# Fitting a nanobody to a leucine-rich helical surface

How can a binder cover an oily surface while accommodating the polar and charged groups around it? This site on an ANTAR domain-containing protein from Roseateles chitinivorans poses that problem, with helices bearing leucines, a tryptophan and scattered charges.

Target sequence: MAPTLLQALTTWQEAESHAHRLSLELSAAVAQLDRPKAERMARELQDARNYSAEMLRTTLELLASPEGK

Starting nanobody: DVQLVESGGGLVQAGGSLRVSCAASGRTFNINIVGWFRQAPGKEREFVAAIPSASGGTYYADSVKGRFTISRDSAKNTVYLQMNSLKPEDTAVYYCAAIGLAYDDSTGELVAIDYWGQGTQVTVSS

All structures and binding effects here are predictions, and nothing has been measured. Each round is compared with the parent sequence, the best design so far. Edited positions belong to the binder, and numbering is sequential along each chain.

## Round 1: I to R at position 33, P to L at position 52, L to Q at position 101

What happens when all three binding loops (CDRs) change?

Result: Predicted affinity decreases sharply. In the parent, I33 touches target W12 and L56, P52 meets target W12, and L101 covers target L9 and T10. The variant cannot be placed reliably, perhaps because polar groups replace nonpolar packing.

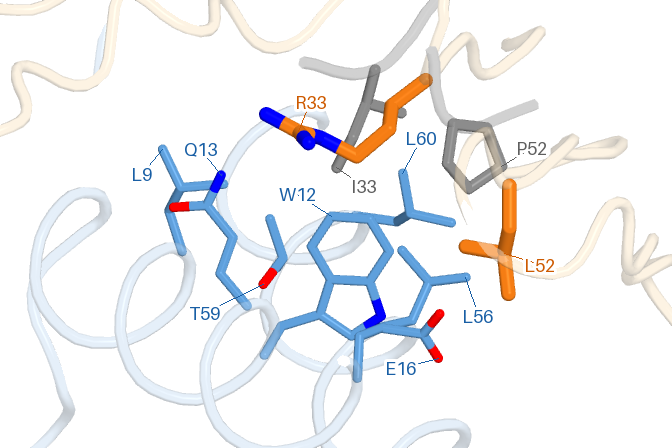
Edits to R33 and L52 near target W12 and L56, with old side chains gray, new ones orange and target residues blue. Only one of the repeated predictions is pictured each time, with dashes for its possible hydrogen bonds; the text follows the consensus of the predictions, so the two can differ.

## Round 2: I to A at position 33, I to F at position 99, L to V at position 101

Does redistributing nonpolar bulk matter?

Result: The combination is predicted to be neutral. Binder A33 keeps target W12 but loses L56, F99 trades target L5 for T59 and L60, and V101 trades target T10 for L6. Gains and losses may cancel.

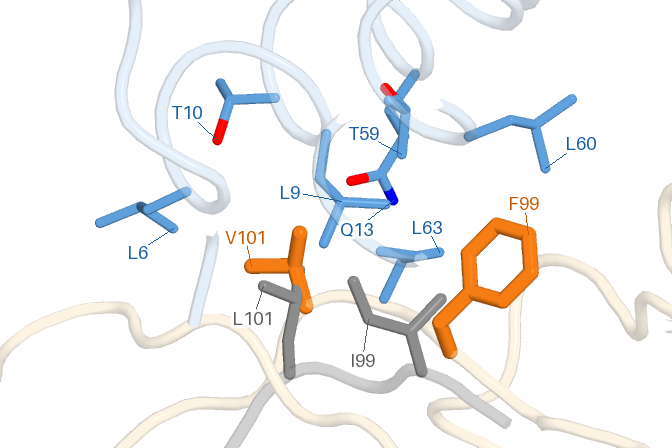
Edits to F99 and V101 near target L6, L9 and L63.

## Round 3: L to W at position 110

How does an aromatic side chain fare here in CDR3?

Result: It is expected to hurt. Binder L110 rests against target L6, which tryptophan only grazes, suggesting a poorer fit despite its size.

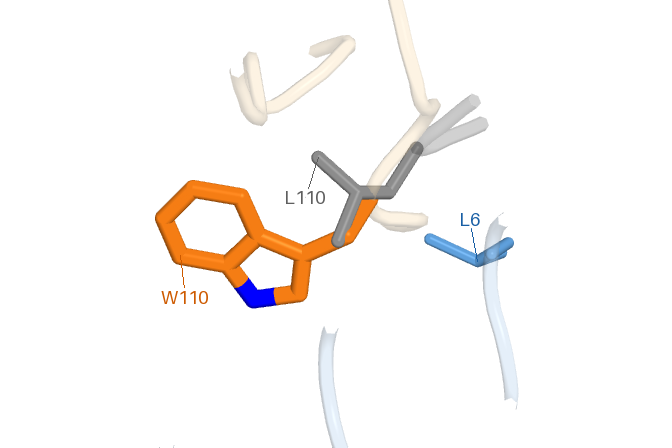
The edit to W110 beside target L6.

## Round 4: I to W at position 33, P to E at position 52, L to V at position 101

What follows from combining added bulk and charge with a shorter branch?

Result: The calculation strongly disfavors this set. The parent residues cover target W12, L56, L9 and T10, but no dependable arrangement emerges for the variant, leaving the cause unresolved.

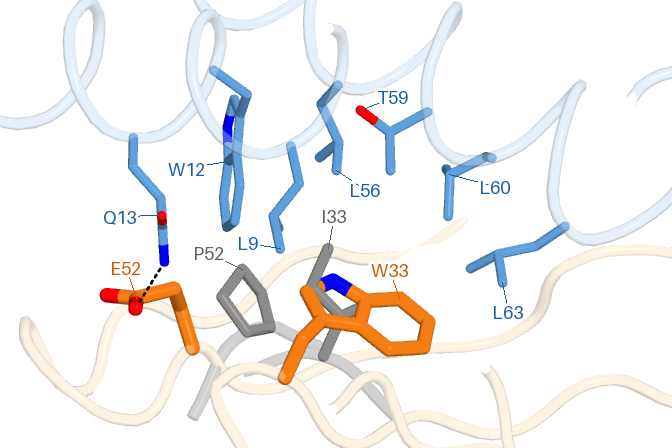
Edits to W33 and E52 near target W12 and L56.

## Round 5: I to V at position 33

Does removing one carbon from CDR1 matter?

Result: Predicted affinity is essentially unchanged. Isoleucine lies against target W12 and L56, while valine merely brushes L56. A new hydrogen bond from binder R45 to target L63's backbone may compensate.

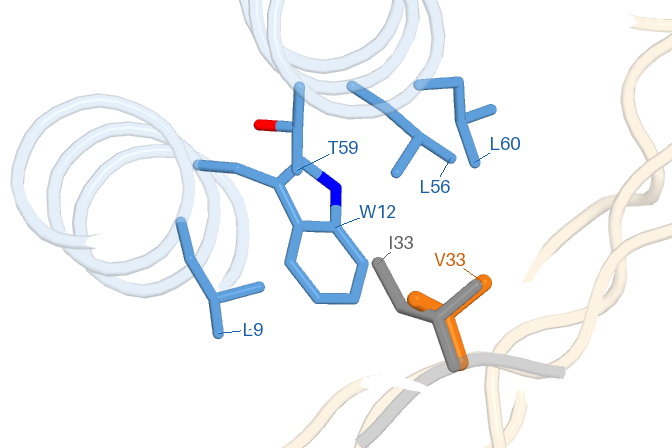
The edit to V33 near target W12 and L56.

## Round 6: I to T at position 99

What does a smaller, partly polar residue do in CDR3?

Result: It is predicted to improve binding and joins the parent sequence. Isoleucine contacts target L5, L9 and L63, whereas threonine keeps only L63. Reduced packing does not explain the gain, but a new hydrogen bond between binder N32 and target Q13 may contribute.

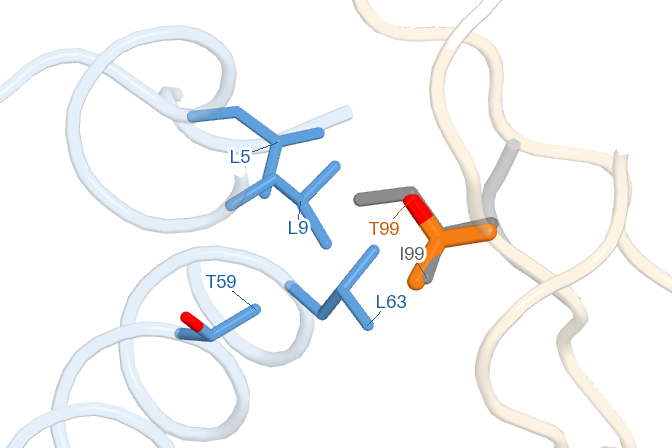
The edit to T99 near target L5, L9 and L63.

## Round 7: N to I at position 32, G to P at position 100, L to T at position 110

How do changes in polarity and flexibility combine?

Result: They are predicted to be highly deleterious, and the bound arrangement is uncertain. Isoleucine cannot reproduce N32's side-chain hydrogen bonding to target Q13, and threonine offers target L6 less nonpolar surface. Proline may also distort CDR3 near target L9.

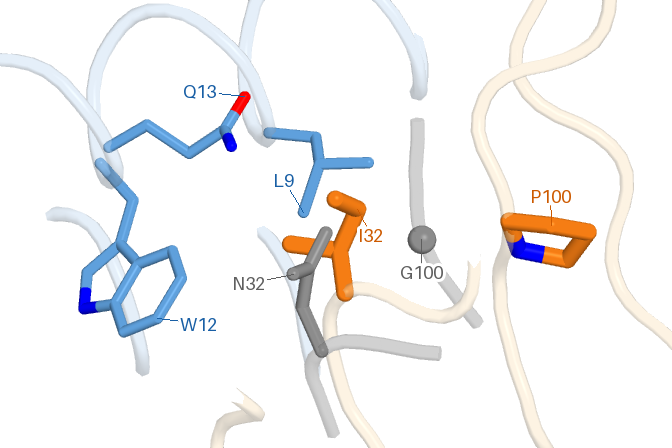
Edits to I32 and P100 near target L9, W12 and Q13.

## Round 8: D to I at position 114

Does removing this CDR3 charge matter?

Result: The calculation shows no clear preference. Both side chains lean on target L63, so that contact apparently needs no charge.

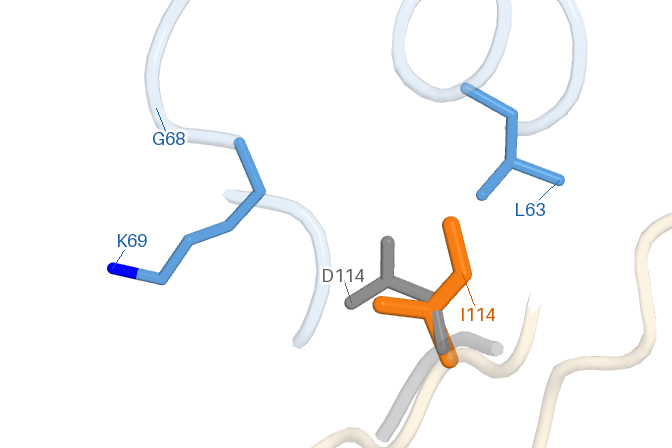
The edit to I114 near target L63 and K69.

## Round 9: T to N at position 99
####
Skipping the pictures, transcribe each line above exactly as it appears.

# Fitting a nanobody to a leucine-rich helical surface

How can a binder cover an oily surface while accommodating the polar and charged groups around it? This site on an ANTAR domain-containing protein from Roseateles chitinivorans poses that problem, with helices bearing leucines, a tryptophan and scattered charges.

Target sequence: MAPTLLQALTTWQEAESHAHRLSLELSAAVAQLDRPKAERMARELQDARNYSAEMLRTTLELLASPEGK

Starting nanobody: DVQLVESGGGLVQAGGSLRVSCAASGRTFNINIVGWFRQAPGKEREFVAAIPSASGGTYYADSVKGRFTISRDSAKNTVYLQMNSLKPEDTAVYYCAAIGLAYDDSTGELVAIDYWGQGTQVTVSS

All structures and binding effects here are predictions, and nothing has been measured. Each round is compared with the parent sequence, the best design so far. Edited positions belong to the binder, and numbering is sequential along each chain.

## Round 1: I to R at position 33, P to L at position 52, L to Q at position 101

What happens when all three binding loops (CDRs) change?

Result: Predicted affinity decreases sharply. In the parent, I33 touches target W12 and L56, P52 meets target W12, and L101 covers target L9 and T10. The variant cannot be placed reliably, perhaps because polar groups replace nonpolar packing.

Edits to R33 and L52 near target W12 and L56, with old side chains gray, new ones orange and target residues blue. Only one of the repeated predictions is pictured each time, with dashes for its possible hydrogen bonds; the text follows the consensus of the predictions, so the two can differ.

## Round 2: I to A at position 33, I to F at position 99, L to V at position 101

Does redistributing nonpolar bulk matter?

Result: The combination is predicted to be neutral. Binder A33 keeps target W12 but loses L56, F99 trades target L5 for T59 and L60, and V101 trades target T10 for L6. Gains and losses may cancel.

Edits to F99 and V101 near target L6, L9 and L63.

## Round 3: L to W at position 110

How does an aromatic side chain fare here in CDR3?

Result: It is expected to hurt. Binder L110 rests against target L6, which tryptophan only grazes, suggesting a poorer fit despite its size.

The edit to W110 beside target L6.

## Round 4: I to W at position 33, P to E at position 52, L to V at position 101

What follows from combining added bulk and charge with a shorter branch?

Result: The calculation strongly disfavors this set. The parent residues cover target W12, L56, L9 and T10, but no dependable arrangement emerges for the variant, leaving the cause unresolved.

Edits to W33 and E52 near target W12 and L56.

## Round 5: I to V at position 33

Does removing one carbon from CDR1 matter?

Result: Predicted affinity is essentially unchanged. Isoleucine lies against target W12 and L56, while valine merely brushes L56. A new hydrogen bond from binder R45 to target L63's backbone may compensate.

The edit to V33 near target W12 and L56.

## Round 6: I to T at position 99

What does a smaller, partly polar residue do in CDR3?

Result: It is predicted to improve binding and joins the parent sequence. Isoleucine contacts target L5, L9 and L63, whereas threonine keeps only L63. Reduced packing does not explain the gain, but a new hydrogen bond between binder N32 and target Q13 may contribute.

The edit to T99 near target L5, L9 and L63.

## Round 7: N to I at position 32, G to P at position 100, L to T at position 110

How do changes in polarity and flexibility combine?

Result: They are predicted to be highly deleterious, and the bound arrangement is uncertain. Isoleucine cannot reproduce N32's side-chain hydrogen bonding to target Q13, and threonine offers target L6 less nonpolar surface. Proline may also distort CDR3 near target L9.

Edits to I32 and P100 near target L9, W12 and Q13.

## Round 8: D to I at position 114

Does removing this CDR3 charge matter?

Result: The calculation shows no clear preference. Both side chains lean on target L63, so that contact apparently needs no charge.

The edit to I114 near target L63 and K69.

## Round 9: T to N at position 99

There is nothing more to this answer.